Number 7. Just War Theory. When Christianity became the religion of an empire instead of the religion persecuted by an empire, people like Ambrose and Augustine had to explain to everyone why Jesus would have wanted them to join in organized mass killing. Some sects of Christianity have never accepted violence to this day. But the theories of the ancient saints as to how war could be just have saturated western culture and made their way into the minds of us all. We're talking about the theories of people who in some cases believed that killing non-Christians was no concern at all, while killing Christians was a service because you were sending them to a better place. The theories concocted to justify war come out of assumptions and worldviews that most of us don't share. They also make no sense on their own terms. The criteria that a war must meet to be deemed just are either amoral, impossible, or immeasurable. No war victim cares whether a war was launched by a proper authority. No war has ever been launched as a last resort, as "last resort" simply means that one has stopped thinking or trying ideas. No claim of proportionality has ever been measured on any scale to determine whether it is correct or not, because every such claim is simply invented out of thin air. If you say that it's OK to bomb a location if no more than 49 civilians will die, and I say no more than 3, and somebody else says no more than 2,000,016, there is no way to determine who is right. But there is also no way to get governments and lawyers to stop claiming that murders should be "proportional." There is no way in a modern war to keep noncombatants immune from attack as required by just war theory; noncombatants are the majority of the victims in modern wars. There is no way to respect enemy soldiers while killing them, not in my worldview; I'm happy to be respected in many ways, but none coexist with killing me. No war can ever meet the criteria of these ancient theories, but any war that could would still fail dramatically to justify maintaining the institution of war which generates the risk of nuclear disaster (including complete apocalypse), imposes huge destruction on the natural environment, fuels hatred and bad government, and kills first and foremost through the diversion of resources away from human and environmental needs.

Yet, we have human rights groups like Amnesty International and Human Rights Watch that as a matter of principle refuse to recognize laws against war and embrace the distinction between ad bellum and in bello, between why a war is begun and how it is conducted. The former is ignored as a matter of principle, while the latter is scrutinized. One of the most embarrassing sophistries of just war theory is the use of the concept of intentionality, and it survives to this day. If a military expects an action to kill a large number of civilians but also to accomplish some other purpose, it can choose to think of the action as intending the other purpose. In this way, the killings become unintended, or simply collateral damage. The Convention on the Prohibition of Military or Any Other Hostile Use of Environmental Modification Techniques forbids major environmental damage, as could be expected from bombing fossil fuel or nuclear facilities, but if the intention is said to be some military purpose then the predictable environmental damage becomes legal because supposedly unintended.

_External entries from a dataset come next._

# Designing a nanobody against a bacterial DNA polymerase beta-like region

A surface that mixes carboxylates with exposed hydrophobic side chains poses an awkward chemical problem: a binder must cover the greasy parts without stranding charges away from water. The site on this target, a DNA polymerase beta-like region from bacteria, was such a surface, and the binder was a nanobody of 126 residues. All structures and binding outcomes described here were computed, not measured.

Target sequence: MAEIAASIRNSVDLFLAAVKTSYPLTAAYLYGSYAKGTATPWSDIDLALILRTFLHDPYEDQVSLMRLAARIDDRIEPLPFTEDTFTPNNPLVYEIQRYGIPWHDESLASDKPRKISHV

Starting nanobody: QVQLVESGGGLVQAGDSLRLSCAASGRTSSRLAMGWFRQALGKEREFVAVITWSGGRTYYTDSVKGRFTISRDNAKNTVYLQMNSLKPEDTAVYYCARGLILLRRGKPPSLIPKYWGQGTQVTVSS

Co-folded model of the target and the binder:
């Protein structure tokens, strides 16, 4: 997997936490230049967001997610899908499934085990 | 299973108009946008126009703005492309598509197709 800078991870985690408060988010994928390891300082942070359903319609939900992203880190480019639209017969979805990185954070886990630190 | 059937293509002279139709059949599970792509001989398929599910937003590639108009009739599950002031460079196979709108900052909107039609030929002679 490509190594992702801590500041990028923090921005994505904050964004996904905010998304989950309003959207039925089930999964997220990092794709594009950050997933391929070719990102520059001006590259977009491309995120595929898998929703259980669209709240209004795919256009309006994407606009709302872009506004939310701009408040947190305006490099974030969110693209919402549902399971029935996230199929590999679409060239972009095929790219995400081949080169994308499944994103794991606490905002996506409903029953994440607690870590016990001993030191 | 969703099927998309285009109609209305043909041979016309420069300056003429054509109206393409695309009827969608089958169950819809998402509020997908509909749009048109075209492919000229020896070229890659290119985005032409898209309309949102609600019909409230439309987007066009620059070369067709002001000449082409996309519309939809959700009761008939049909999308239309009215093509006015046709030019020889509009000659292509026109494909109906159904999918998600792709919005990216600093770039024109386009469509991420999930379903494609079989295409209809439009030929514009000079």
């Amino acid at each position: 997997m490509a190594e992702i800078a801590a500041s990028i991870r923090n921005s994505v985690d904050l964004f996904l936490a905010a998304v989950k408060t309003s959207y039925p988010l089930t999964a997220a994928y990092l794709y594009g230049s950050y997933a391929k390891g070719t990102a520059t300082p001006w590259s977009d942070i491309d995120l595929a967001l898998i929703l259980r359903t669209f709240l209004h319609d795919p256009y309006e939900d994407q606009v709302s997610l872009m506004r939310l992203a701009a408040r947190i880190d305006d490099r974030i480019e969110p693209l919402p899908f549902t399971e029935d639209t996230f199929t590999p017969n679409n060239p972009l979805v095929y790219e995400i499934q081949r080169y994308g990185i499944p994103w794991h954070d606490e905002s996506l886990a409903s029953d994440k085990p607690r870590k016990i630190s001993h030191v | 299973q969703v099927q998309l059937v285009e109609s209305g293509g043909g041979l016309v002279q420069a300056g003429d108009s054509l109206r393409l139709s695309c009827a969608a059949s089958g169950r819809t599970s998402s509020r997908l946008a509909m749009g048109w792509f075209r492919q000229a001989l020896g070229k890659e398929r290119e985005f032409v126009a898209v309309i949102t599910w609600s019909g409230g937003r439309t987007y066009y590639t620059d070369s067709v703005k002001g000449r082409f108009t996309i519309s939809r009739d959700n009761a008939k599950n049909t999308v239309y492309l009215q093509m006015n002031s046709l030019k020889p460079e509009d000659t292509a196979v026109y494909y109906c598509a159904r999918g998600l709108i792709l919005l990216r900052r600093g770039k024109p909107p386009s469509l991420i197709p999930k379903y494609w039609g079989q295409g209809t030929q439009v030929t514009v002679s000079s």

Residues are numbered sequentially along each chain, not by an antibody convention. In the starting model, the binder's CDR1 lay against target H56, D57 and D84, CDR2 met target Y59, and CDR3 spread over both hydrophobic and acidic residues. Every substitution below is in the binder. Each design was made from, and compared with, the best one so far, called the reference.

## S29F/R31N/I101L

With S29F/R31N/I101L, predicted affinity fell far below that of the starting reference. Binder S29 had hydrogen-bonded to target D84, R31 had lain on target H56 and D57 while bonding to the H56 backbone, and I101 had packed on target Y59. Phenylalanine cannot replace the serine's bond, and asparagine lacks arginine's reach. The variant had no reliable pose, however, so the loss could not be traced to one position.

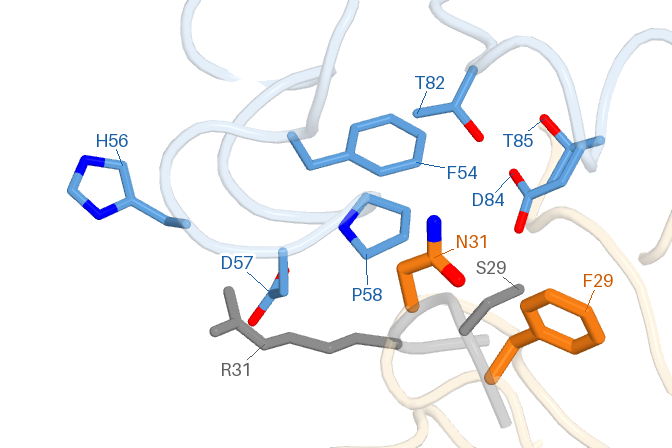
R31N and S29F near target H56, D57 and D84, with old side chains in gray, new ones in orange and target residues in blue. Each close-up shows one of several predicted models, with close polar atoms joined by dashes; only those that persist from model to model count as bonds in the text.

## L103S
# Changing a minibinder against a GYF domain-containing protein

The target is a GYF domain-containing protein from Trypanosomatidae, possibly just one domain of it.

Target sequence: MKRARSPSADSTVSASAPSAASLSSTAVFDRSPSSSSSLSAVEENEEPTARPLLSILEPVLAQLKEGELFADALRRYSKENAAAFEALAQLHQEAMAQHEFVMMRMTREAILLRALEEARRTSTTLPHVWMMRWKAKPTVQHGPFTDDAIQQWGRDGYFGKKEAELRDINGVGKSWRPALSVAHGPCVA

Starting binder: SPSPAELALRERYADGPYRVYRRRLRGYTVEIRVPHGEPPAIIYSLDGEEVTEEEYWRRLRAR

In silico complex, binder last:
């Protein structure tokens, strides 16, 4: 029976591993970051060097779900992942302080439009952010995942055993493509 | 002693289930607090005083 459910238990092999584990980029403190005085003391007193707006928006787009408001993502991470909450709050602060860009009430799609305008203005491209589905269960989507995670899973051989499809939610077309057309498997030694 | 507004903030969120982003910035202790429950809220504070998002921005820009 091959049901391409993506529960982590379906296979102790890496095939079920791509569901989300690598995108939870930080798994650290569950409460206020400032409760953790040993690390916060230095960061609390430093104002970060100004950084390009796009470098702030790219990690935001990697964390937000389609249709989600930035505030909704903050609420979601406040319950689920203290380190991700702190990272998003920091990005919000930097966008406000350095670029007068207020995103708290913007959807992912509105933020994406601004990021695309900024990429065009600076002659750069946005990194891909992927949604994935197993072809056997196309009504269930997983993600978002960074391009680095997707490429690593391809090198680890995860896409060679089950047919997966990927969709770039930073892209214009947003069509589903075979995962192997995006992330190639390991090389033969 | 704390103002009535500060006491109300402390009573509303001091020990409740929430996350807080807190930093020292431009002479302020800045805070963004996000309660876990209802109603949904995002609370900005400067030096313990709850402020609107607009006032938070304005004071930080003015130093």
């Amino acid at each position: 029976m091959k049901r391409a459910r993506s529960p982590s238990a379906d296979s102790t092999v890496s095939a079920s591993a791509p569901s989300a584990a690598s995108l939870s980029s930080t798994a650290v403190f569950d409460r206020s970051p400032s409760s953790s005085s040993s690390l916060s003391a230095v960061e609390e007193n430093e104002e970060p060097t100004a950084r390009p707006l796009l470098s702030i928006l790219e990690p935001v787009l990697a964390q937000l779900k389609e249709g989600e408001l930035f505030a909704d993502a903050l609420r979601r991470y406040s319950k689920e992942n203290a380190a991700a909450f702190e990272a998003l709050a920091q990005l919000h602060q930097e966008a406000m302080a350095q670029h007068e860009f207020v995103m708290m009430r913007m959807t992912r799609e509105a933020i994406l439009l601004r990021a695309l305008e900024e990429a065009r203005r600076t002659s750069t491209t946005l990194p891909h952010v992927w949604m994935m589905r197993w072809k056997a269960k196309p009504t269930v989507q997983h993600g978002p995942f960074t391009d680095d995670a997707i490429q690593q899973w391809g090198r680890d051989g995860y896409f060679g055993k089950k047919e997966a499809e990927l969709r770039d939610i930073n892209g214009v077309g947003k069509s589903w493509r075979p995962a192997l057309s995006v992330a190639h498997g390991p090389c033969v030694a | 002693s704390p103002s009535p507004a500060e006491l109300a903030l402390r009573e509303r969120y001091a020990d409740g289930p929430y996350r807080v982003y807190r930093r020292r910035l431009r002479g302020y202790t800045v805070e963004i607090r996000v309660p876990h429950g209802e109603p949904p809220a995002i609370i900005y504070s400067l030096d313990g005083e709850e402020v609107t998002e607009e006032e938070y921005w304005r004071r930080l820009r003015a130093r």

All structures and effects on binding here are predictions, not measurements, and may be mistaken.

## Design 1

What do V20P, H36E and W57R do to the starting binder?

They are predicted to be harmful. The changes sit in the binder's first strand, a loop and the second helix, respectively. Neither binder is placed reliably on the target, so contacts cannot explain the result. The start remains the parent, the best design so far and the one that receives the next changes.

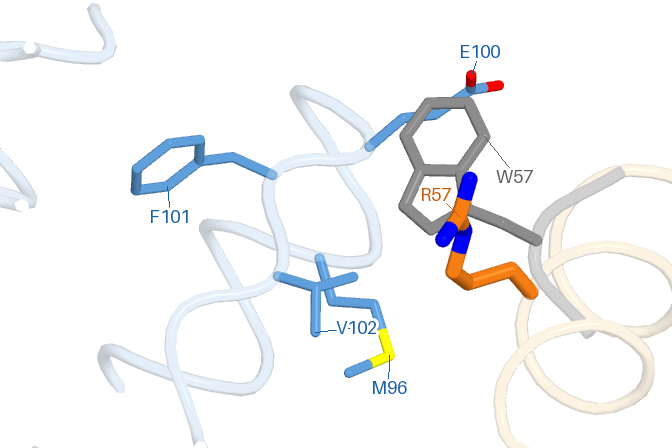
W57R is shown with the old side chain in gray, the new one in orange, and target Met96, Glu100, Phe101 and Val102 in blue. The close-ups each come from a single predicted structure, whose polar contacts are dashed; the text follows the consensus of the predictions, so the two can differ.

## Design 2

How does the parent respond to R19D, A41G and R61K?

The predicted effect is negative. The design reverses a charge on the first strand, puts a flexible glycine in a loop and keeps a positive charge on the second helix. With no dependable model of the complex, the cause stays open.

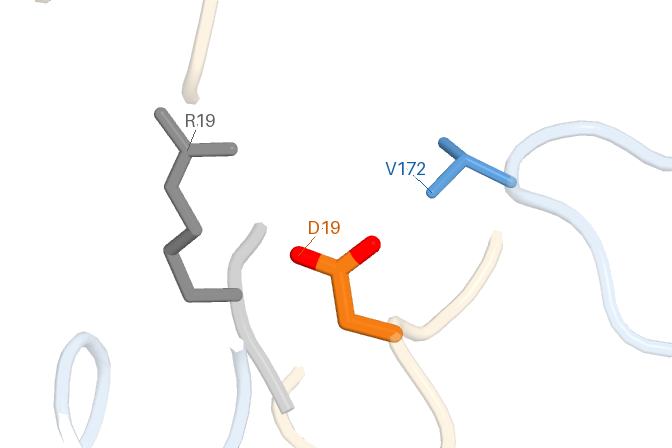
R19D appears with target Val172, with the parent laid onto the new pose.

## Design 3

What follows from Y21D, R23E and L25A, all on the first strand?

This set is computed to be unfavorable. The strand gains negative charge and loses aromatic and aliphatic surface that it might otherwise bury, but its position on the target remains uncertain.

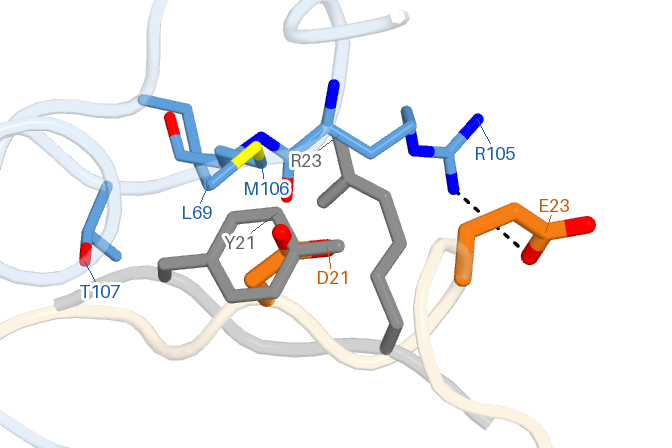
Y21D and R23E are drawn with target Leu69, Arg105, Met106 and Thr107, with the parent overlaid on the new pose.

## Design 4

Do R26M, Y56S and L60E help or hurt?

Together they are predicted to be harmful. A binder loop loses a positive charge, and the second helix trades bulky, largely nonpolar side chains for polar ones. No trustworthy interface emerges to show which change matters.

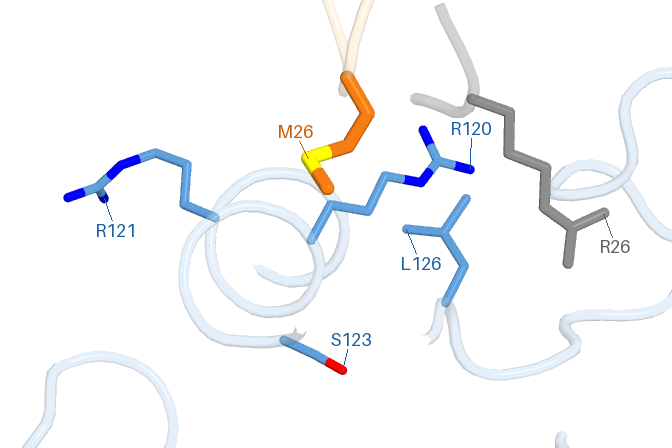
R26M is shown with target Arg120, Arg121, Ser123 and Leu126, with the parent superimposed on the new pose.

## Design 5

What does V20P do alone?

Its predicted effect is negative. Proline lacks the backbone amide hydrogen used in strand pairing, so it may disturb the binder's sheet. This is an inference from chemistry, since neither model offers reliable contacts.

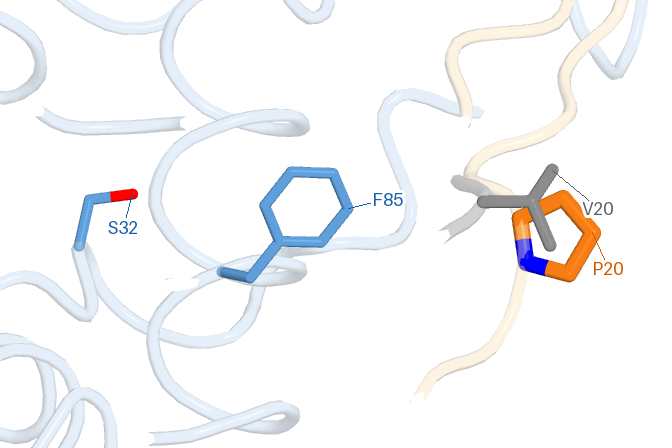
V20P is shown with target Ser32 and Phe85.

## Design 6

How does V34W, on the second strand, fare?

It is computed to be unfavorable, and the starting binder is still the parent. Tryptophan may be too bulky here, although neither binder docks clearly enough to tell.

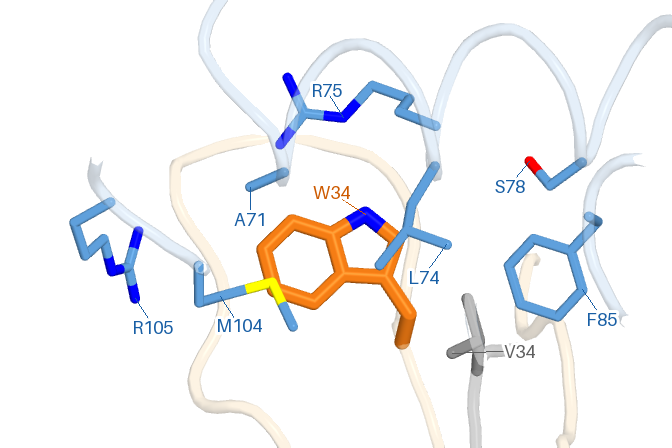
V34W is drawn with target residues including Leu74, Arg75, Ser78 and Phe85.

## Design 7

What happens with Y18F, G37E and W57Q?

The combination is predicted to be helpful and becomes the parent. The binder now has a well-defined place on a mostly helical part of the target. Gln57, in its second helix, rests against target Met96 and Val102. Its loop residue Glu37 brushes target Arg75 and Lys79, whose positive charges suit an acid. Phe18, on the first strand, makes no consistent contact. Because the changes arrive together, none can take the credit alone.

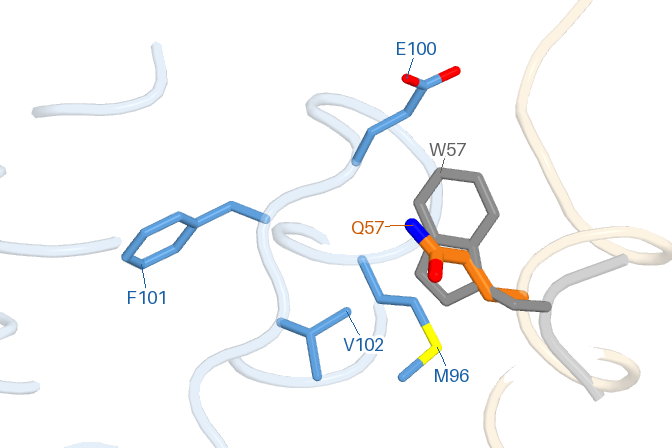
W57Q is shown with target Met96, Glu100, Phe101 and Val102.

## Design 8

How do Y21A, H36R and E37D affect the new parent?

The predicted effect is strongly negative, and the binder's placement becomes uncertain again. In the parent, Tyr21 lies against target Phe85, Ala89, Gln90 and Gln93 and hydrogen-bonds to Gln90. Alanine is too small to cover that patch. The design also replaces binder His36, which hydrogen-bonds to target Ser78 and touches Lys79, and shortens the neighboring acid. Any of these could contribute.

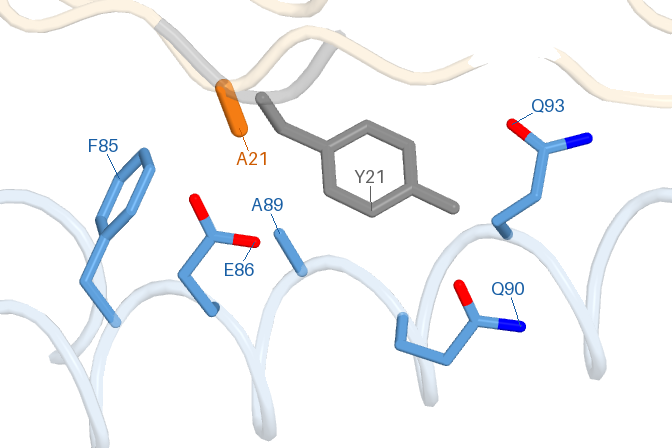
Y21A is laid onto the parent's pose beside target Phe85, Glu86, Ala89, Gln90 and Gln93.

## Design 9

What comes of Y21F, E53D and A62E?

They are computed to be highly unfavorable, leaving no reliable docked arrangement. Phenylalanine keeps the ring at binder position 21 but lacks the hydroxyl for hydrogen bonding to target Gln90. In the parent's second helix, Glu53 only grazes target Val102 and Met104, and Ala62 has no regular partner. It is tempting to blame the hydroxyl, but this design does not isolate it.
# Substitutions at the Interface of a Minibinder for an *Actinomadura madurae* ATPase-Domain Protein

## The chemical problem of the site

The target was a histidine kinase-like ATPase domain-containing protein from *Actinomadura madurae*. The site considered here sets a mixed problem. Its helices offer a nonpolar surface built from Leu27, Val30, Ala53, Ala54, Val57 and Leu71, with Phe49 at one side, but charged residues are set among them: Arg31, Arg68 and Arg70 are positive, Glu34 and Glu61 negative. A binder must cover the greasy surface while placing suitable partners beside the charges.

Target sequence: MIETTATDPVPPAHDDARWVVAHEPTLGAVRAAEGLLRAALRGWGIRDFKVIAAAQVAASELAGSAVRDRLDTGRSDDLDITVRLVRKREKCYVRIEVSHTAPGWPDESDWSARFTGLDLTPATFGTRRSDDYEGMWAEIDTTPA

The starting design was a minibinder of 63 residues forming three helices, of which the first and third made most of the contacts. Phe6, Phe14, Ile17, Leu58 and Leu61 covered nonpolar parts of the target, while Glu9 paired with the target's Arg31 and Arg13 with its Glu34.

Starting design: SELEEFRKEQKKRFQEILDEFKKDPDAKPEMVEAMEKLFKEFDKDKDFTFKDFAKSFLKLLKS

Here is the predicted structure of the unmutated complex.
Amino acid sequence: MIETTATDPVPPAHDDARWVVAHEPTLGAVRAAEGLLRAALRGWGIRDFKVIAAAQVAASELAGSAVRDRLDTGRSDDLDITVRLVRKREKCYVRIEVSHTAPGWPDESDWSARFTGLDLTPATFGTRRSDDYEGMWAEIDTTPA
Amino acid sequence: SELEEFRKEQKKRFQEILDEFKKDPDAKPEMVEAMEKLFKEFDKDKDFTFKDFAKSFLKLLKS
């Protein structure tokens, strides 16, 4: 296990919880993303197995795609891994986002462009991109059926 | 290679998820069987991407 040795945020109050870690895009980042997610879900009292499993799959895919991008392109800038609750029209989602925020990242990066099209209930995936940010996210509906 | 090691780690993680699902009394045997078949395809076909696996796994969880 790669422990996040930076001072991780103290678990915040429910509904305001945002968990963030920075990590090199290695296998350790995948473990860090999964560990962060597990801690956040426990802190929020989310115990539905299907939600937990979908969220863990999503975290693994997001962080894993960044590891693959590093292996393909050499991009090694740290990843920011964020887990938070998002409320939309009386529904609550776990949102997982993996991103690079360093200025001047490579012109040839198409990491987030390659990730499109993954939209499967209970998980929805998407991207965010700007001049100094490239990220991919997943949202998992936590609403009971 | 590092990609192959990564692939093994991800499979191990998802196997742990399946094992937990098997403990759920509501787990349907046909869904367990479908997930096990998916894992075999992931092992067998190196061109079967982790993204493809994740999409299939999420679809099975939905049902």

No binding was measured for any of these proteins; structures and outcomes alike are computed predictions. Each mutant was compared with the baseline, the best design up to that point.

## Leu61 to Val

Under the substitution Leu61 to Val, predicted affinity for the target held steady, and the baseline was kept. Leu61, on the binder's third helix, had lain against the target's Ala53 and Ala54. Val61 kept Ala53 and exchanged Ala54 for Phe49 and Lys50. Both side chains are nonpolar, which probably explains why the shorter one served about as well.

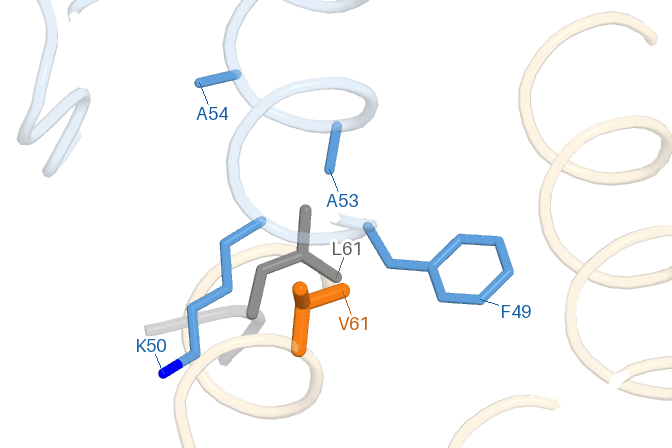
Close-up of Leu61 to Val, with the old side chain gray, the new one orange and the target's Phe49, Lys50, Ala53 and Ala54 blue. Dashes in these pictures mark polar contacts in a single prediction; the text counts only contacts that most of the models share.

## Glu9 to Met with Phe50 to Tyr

Despite all these tricks, many people recognize most wars as unjust, yet hold out the possibility of some future war being just and of one particular past war about which they are badly misinformed (you all know which one) having been just. Just war thinking in our culture, in fact, focuses around a belief in the eventual second-coming of Hitler, who is of course not on his way.

Number 6. Treaties are not just ignored and violated but also torn up and rejected, generating enemies and avoiding disarmament. I mentioned the acceptance of presidential nuclear powers and what might be done about it, including the radical idea of getting rid of nukes. But that radical idea is a legal requirement. By joining the Nuclear Non-Proliferation Treaty in 1970, the then-nuclear-armed nations committed to not transferring nuclear weapons to other nations or in any way encouraging other nations to acquire nuclear weapons. The United States keeps nuclear weapons in other nations and has given nuclear technology to other nations. Also by joining that treaty, every member committed to undertaking "to pursue negotiations in good faith on effective measures relating to cessation of the nuclear arms race at an early date and to nuclear disarmament, and on a treaty on general and complete disarmament under strict and effective international control."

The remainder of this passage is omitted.